When it came time to depart, they departed. Hang the girls! They trailed along after as fast as they could.

The waterbuck-a fine large beast about the size of our caribou, a well-conditioned buck resembling in form and attitude the finest of Landseer's stags-on the other hand, had a little more sense of responsibility, when he had anything to do with the sex at all. He was hardly what you might call a strictly domestic character. I have hunted through a country for several days at a time without seeing a single mature buck of this species, although there were plenty of does, in herds of ten to fifty, with a few infants among them just sprouting horns. Then finally, in some small grassy valley, I would come on the Men's Club. There they were, ten, twenty, three dozen of them, having the finest kind of an untramelled masculine time all by themselves. Generally, however, I will say for them, they took care of their own peoples. There would quite likely be one big old fellow, his harem of varying numbers, and the younger subordinate bucks all together in a happy family. When some one of the lot announced that something was about, and they had all lined up to stare in the suspected direction, the big buck was there in the foreground of inquiry. When finally they made me out, it was generally the big buck who gave the signal. He went first, to be sure, but his going first was evidently an act of leadership, and not merely a disgraceful desire to get away before the rest did.

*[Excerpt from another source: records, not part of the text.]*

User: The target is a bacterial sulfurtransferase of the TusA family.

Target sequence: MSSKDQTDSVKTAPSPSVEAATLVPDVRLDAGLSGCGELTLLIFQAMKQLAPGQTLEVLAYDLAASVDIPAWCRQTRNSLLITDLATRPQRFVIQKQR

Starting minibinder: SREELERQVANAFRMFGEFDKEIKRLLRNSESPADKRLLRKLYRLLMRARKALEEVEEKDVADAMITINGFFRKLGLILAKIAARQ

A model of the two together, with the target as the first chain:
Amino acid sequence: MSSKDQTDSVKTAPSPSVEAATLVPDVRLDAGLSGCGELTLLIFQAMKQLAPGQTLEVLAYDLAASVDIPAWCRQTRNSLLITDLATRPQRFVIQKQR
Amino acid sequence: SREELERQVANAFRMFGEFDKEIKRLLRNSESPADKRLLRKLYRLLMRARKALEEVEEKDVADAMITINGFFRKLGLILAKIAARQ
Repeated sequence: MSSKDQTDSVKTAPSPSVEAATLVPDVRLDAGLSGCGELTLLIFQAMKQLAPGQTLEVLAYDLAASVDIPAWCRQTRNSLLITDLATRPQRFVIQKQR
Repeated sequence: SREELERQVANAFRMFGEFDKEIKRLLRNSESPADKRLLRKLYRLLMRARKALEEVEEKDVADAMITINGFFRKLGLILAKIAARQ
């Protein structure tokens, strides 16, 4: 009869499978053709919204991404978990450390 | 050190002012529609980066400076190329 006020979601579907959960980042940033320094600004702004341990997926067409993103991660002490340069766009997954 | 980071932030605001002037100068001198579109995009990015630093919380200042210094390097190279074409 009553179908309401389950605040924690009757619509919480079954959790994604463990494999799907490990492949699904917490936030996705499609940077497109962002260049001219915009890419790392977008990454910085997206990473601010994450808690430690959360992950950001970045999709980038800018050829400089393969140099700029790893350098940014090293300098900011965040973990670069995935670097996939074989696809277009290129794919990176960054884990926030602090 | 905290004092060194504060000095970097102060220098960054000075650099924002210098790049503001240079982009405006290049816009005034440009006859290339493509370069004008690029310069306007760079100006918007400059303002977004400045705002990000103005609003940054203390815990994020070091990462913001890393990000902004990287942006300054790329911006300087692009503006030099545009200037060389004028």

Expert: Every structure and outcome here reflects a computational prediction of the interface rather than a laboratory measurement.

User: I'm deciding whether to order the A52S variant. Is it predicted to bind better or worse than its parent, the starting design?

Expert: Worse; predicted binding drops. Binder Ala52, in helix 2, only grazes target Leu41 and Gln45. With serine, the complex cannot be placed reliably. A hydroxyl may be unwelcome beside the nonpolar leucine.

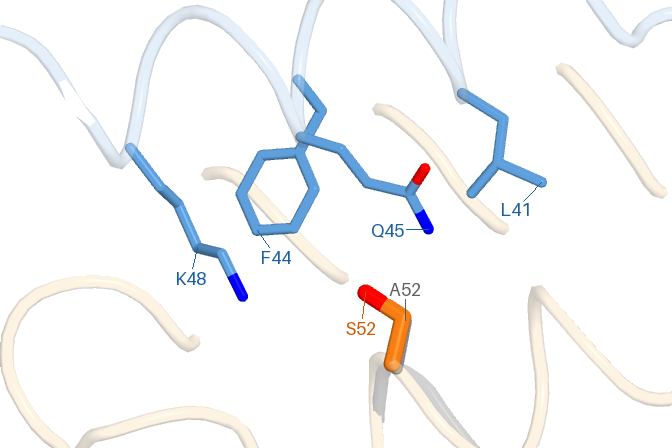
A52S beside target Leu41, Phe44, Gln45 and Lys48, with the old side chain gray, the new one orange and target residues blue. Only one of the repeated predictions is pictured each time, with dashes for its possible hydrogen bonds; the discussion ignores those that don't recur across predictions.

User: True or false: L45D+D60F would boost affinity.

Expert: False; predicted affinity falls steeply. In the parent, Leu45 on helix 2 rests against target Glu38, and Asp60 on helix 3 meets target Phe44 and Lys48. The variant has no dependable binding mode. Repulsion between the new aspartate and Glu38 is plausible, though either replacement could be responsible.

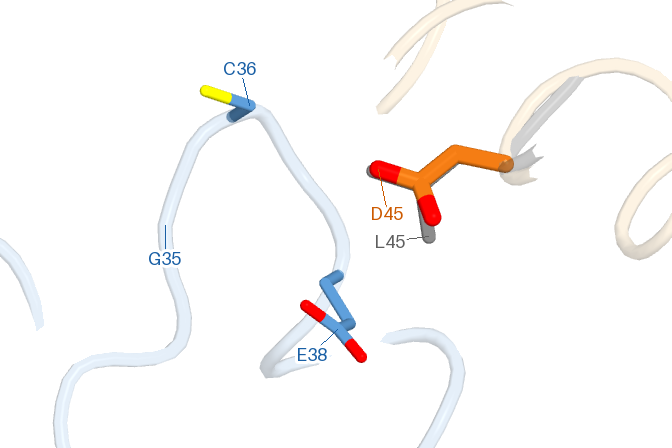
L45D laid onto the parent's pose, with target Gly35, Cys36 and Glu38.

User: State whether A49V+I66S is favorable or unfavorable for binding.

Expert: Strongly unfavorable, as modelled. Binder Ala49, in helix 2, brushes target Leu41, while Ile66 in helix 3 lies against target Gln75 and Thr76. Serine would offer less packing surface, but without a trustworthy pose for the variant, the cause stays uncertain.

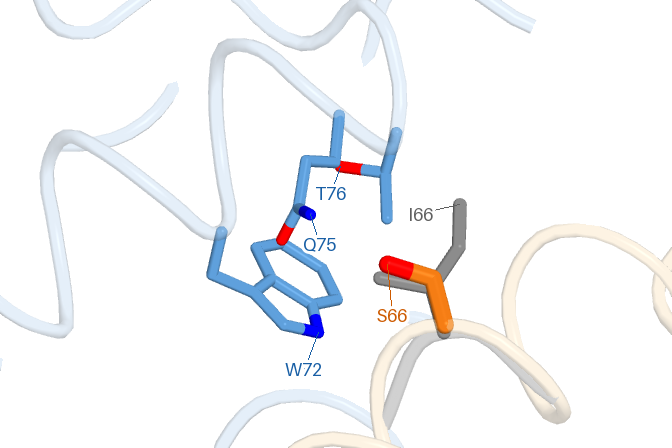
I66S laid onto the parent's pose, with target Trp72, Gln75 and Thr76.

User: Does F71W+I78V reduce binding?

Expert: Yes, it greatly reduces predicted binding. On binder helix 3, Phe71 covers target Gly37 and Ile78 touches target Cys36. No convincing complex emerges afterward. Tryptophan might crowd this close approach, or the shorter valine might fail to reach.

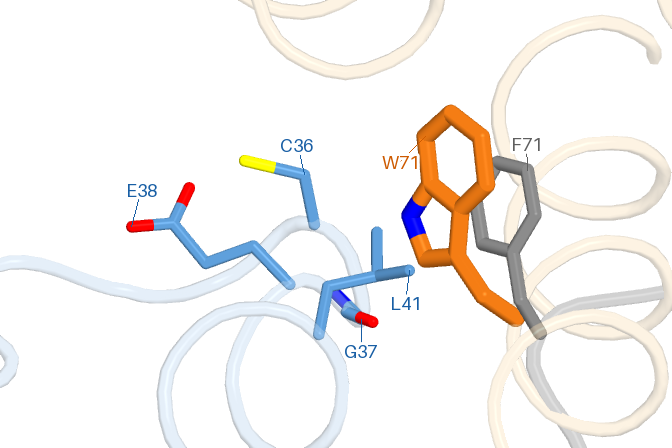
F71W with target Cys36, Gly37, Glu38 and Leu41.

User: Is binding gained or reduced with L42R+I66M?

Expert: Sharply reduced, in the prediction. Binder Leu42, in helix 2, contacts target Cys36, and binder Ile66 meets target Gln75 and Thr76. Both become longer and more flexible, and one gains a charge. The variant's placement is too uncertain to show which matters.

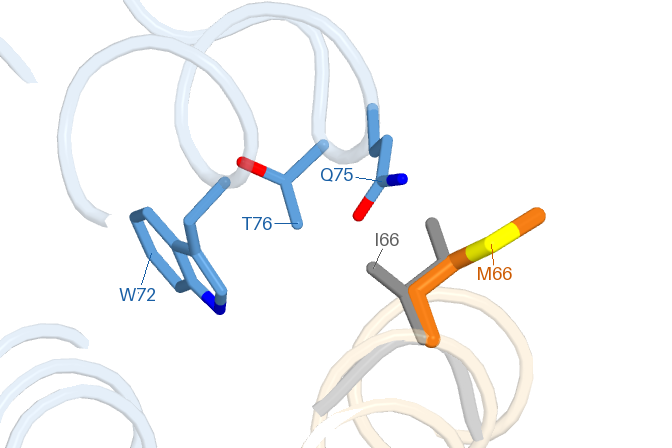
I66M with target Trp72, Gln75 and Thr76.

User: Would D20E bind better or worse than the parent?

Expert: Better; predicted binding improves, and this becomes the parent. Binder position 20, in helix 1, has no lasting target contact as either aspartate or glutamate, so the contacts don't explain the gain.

But the waterbuck had to yield in turn to the plains gazelles; especially to the Thompson's gazelle, familiarly-and affectionately-known as the "Tommy." He is a quaint little chap, standing only a foot and a half tall at the shoulder, fawn colour on top, white beneath, with a black, horizontal stripe on his side, like a chipmunk, most lightly and gracefully built. When he was first made, somebody told him that unless he did something characteristic, like waggling his little tail, he was likely to be mistaken by the undiscriminating for his bigger cousin, the Grant's gazelle. He has waggled his tail ever since, and so is almost never mistaken for a Grant's gazelle, even by the undiscriminating. Evidently his religion is Mohammedan, for he always has a great many wives. He takes good care of them, however. When danger appears, even when danger threatens, he is the last to leave the field. Here and there he dashes frantically, seeing that the women and children get off. And when the herd tops the hill, Tommy's little horns bring up the rear of the procession. I like Tommy. He is a cheerful, gallant, quaint little person, with the air of being quite satisfied with his own solution of this complicated world.